Another Nomination Battle for Obama to Fight
The problem of presidential nominees who can’t get a vote from the U.S. Senate isn’t restricted to Supreme Court justices. It’s a recurring, structural issue that’s affecting executive officials of all kinds, including ambassadors.
One partial solution to unfilled executive appointments, adopted by Barack Obama’s administration and by previous presidents, is to make someone the acting head of a department, then nominate that same person to fill the job permanently. Last year, the U.S. Court of Appeals for the D.C. Circuit issued a decision that makes this fix essentially impossible. Now the Obama administration has said it will ask the Supreme Court to reverse that decision.
The D.C. Circuit opinion turned on the interpretation of the Federal Vacancies Reform Act of 1998. Having spent most of a morning piecing through the court’s opinion and the administration’s response requesting rehearing, I want to spare you the same agony -- so I’m going to oversimplify.
In short, since 1999, the executive branch has thought that the act allows the president to fill a vacancy that requires Senate approval with either another senior official from the same agency or another person from elsewhere in the executive branch who has already been confirmed by the Senate for another position. According to the executive branch, the president can make that person the acting officer and submit the same person’s name to the Senate for confirmation to the new post. In that case, it doesn’t matter as much whether the Senate confirms the nominee -- because he or she is already doing the job.
The D.C. Circuit rejected that reading of the law. According to its interpretation, the statute says quite clearly that you can’t serve as the acting officer once your name has been submitted to the Senate unless you were already the first assistant to the retired officer for at least 90 days during the previous year.

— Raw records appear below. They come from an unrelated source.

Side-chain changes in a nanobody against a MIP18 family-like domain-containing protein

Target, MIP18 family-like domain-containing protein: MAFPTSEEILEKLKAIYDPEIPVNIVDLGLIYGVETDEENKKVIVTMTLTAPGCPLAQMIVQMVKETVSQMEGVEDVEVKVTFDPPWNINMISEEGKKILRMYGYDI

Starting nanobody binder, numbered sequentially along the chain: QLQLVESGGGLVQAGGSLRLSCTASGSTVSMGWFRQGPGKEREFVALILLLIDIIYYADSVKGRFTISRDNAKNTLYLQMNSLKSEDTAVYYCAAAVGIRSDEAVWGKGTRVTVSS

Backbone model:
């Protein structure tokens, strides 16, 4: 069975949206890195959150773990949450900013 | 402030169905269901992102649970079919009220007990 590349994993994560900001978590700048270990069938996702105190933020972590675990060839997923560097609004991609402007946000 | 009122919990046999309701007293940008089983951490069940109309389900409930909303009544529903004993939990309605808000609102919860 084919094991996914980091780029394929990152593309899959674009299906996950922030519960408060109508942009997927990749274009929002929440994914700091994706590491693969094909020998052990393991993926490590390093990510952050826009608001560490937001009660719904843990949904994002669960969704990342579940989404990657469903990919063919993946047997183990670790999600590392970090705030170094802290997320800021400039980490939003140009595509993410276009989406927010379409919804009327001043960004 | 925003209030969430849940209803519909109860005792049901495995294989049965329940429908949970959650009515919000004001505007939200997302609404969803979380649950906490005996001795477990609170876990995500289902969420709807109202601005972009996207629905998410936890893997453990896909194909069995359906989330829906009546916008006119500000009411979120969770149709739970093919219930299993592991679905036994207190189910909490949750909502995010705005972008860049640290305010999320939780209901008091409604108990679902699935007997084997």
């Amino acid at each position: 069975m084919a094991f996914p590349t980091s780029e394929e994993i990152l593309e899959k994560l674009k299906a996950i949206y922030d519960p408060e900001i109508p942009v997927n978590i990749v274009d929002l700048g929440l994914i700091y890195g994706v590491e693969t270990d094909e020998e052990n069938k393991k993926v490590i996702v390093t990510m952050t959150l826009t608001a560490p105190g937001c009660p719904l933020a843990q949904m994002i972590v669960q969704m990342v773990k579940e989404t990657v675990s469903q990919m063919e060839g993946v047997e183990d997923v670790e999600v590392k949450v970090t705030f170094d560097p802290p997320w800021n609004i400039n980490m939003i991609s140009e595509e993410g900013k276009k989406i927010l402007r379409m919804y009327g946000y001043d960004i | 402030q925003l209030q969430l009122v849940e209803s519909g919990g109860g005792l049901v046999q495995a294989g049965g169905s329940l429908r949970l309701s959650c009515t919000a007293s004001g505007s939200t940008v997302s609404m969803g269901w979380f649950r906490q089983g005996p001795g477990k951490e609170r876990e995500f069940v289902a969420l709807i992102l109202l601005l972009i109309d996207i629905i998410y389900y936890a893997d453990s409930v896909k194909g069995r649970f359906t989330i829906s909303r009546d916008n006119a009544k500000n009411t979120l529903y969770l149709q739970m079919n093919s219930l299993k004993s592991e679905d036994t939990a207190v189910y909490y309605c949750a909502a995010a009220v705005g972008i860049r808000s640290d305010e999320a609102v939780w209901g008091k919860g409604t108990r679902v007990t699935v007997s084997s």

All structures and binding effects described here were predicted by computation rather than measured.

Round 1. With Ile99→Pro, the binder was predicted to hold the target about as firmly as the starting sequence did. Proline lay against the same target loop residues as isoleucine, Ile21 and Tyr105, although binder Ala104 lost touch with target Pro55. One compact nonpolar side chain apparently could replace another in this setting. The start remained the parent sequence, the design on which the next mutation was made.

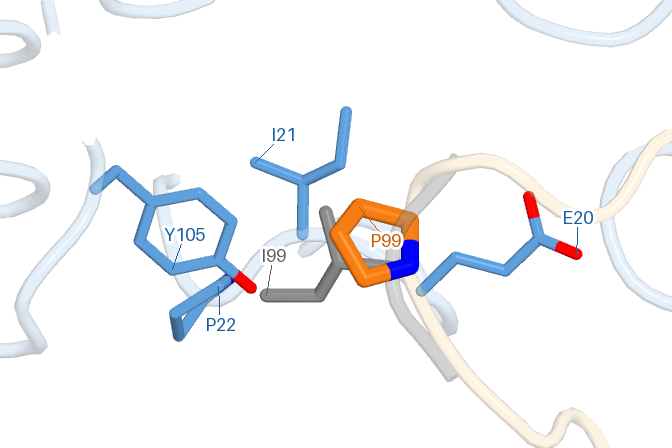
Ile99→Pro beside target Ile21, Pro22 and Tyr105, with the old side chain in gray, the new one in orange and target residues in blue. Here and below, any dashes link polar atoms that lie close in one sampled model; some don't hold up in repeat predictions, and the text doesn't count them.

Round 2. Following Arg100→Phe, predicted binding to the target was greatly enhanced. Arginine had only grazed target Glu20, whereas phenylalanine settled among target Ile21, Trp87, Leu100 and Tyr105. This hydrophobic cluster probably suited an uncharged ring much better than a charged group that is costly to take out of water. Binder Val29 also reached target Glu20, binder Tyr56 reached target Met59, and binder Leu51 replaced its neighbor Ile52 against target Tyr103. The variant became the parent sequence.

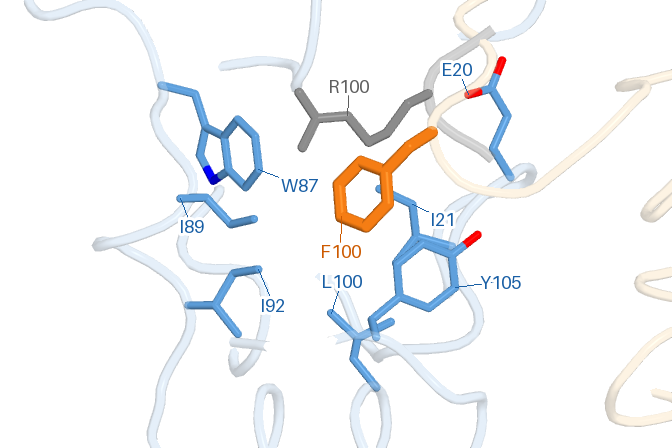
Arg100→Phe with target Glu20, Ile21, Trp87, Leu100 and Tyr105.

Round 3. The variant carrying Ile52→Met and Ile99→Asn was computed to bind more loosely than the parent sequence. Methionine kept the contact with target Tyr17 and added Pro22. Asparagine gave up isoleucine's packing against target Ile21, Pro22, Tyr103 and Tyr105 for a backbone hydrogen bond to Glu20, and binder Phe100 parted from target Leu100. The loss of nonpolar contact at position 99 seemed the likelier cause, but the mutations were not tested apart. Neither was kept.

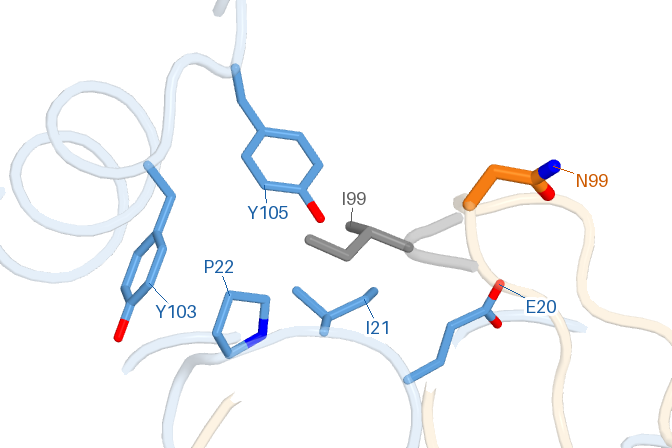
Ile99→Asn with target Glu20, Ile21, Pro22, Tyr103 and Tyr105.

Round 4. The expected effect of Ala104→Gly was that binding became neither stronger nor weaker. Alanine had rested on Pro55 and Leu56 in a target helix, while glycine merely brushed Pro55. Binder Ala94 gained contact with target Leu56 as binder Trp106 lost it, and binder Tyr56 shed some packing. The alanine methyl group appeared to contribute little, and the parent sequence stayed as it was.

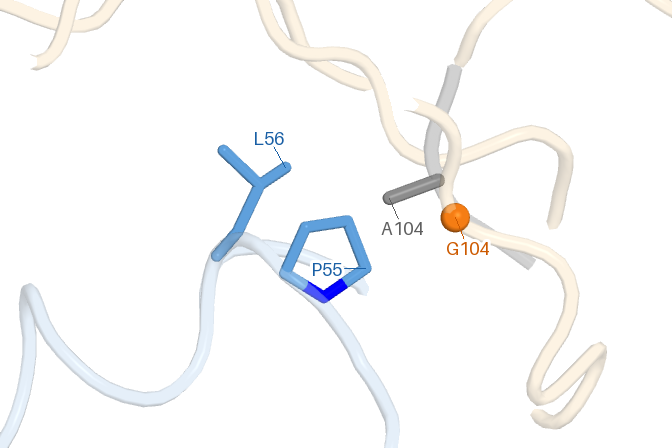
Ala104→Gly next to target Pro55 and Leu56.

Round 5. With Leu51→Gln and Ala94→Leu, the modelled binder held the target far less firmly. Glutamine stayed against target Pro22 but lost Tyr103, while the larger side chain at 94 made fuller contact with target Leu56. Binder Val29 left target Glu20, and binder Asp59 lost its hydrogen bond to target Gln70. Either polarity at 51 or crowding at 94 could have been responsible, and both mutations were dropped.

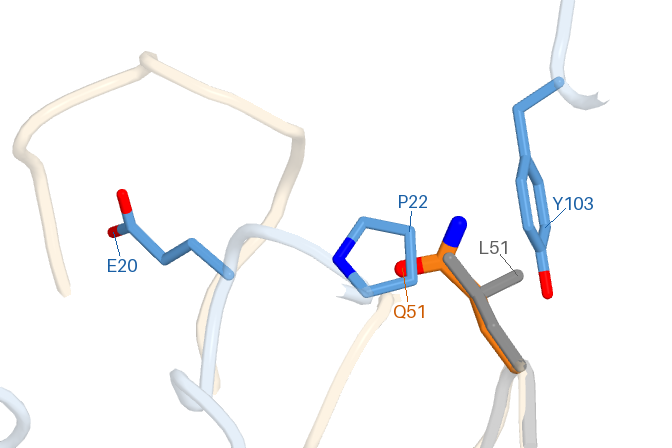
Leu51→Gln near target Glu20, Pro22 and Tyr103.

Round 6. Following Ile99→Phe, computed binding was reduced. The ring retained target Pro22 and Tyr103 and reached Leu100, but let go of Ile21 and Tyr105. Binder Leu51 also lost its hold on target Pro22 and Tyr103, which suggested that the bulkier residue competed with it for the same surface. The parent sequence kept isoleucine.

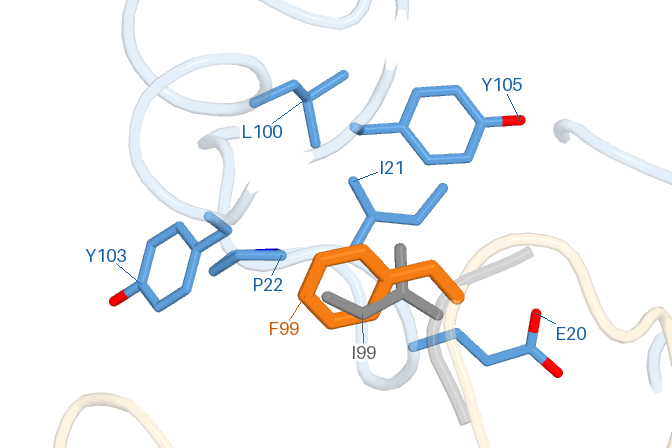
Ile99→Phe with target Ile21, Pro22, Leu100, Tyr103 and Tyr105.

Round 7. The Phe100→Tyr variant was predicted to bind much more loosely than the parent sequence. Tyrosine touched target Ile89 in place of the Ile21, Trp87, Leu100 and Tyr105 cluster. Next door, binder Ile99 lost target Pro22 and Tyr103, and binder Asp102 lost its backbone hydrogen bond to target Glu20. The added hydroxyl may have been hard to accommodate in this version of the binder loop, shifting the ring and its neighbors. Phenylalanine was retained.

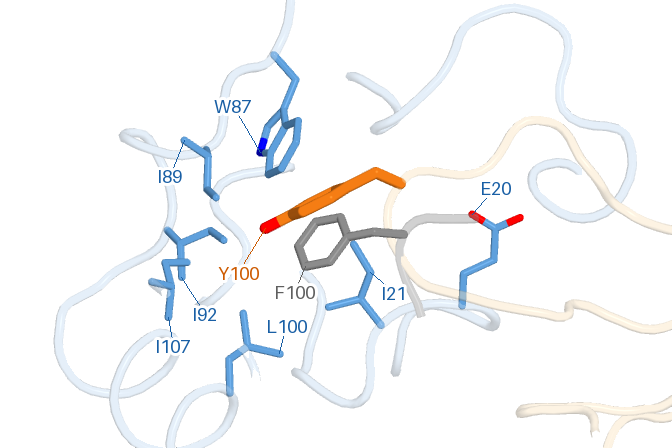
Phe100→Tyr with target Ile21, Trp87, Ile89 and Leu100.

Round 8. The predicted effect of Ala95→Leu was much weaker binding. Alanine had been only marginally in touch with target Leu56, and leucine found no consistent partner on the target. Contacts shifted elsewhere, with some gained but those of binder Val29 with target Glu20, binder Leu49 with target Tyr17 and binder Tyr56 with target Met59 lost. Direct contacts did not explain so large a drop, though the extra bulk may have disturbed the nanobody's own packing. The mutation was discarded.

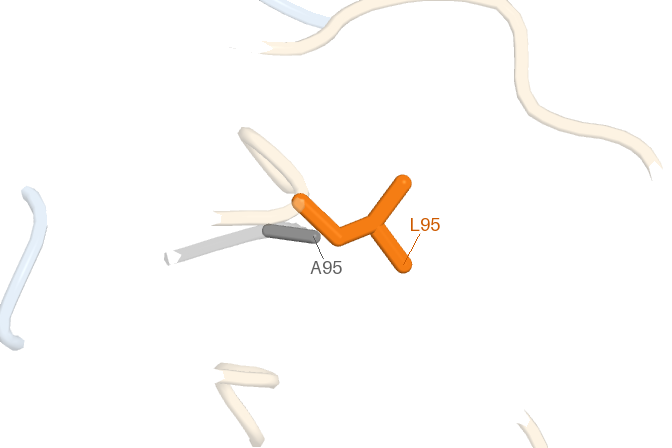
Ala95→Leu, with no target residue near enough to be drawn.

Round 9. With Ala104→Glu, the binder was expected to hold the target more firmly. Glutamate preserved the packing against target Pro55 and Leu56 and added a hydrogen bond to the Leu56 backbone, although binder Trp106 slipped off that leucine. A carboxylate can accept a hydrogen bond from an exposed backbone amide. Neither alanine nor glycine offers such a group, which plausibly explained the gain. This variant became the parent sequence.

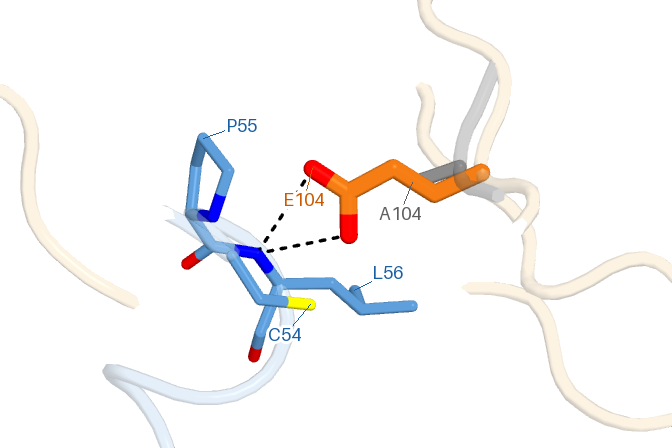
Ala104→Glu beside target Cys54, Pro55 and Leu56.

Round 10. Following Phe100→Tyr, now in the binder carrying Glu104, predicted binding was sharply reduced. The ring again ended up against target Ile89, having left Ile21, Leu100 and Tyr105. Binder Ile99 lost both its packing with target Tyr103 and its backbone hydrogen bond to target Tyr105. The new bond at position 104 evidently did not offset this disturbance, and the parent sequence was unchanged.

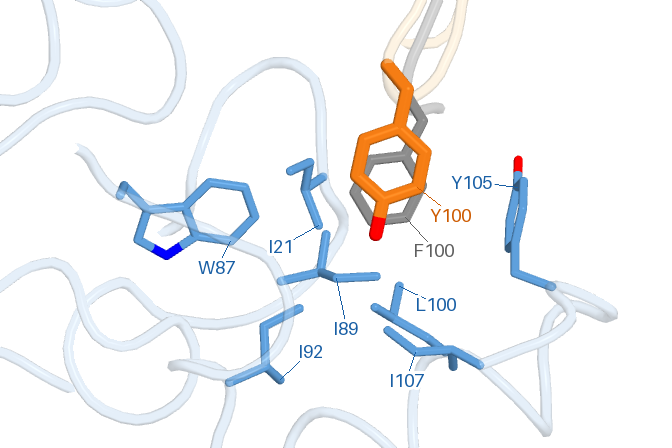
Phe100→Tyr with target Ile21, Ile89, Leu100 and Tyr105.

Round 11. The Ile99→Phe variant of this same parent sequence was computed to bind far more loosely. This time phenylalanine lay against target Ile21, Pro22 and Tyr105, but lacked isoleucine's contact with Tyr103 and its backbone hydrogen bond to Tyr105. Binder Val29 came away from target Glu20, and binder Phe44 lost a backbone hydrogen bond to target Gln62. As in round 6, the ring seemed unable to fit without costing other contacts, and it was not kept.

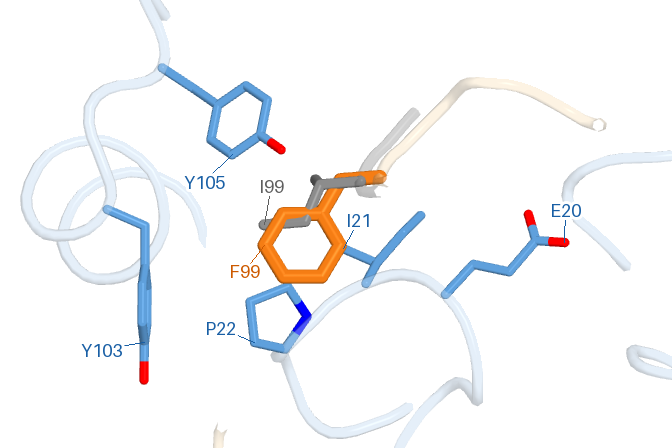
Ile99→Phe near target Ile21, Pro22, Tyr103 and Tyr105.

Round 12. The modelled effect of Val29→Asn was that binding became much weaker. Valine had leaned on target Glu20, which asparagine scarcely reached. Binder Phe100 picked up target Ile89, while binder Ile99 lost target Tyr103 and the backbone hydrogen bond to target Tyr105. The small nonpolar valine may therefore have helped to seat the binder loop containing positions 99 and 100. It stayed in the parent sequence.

In other words, the only person who could serve as acting officer while simultaneously being considered for Senate confirmation would be the previous first assistant. Another senior official whether from the same agency or another part of the executive branch, wouldn’t be allowed to serve while being nominated.
Believe me, you don’t want to know the details of the statutory arguments on both sides. What you should know is that the Supreme Court will be under tremendous pressure to accept the case. The D.C. Circuit’s opinion contradicts the settled practice of both Republican and Democratic presidents. It makes filling vacancies much harder. It also affects numerous current nominees.
Once the court takes the issue, things will get complicated fast. The truth is that the law isn’t terribly well-crafted. In explicating the bill on the Senate floor, Fred Thompson, one of its sponsors, expressed an interpretation consistent with the one the executive branch subsequently adopted. Then almost immediately, Robert Byrd, another of the bill’s sponsors, said more or less the opposite, corresponding to the D.C. Circuit’s reading.
Both senators were lawyers, although Thompson was better known as an actor and Byrd rather remarkably got his law degree at night while he was already in the Senate. Yet it’s doubtful either really comprehended the details of their floor statements. Even without Justice Antonin Scalia’s objection to use of legislative history, the history won’t resolve this case.
So if the statute is ambiguous, what follows? The issue isn’t a political one. The D.C. Circuit opinion was written by Karen LeCraft Henderson, a Republican appointee with conservative tendencies, but it was joined by two Democratic nominees, including Sri Srinivasan, a centrist often mentioned as a potential Supreme Court nominee.
The case would form a major challenge to the Supreme Court’s post-Scalia practice of statutory interpretation. Using the words alone might leave the court to uphold the D.C. Circuit. Thinking about the practical importance of settled practice, as Justice Stephen Breyer is likely to do, might well yield the opposite result.
In general, the courts deal with ambiguous federal statutes by deferring to the government agency charged with implementing them. That rule, known as Chevron deference, doesn’t apply here, because there isn’t a single government agency in charge of the question. This is a face-off between the president and the courts, and the justices won’t be overly deferential to what the executive branch thinks.
With this much uncertainty, Congress should step in and clarify the law. That might not be possible in an election season. But if Congress resolves the issue after November’s vote, it should be in time to save the Supreme Court from having to rule. The practical question of how to govern under conditions of gridlock isn’t one the court is well-placed to answer.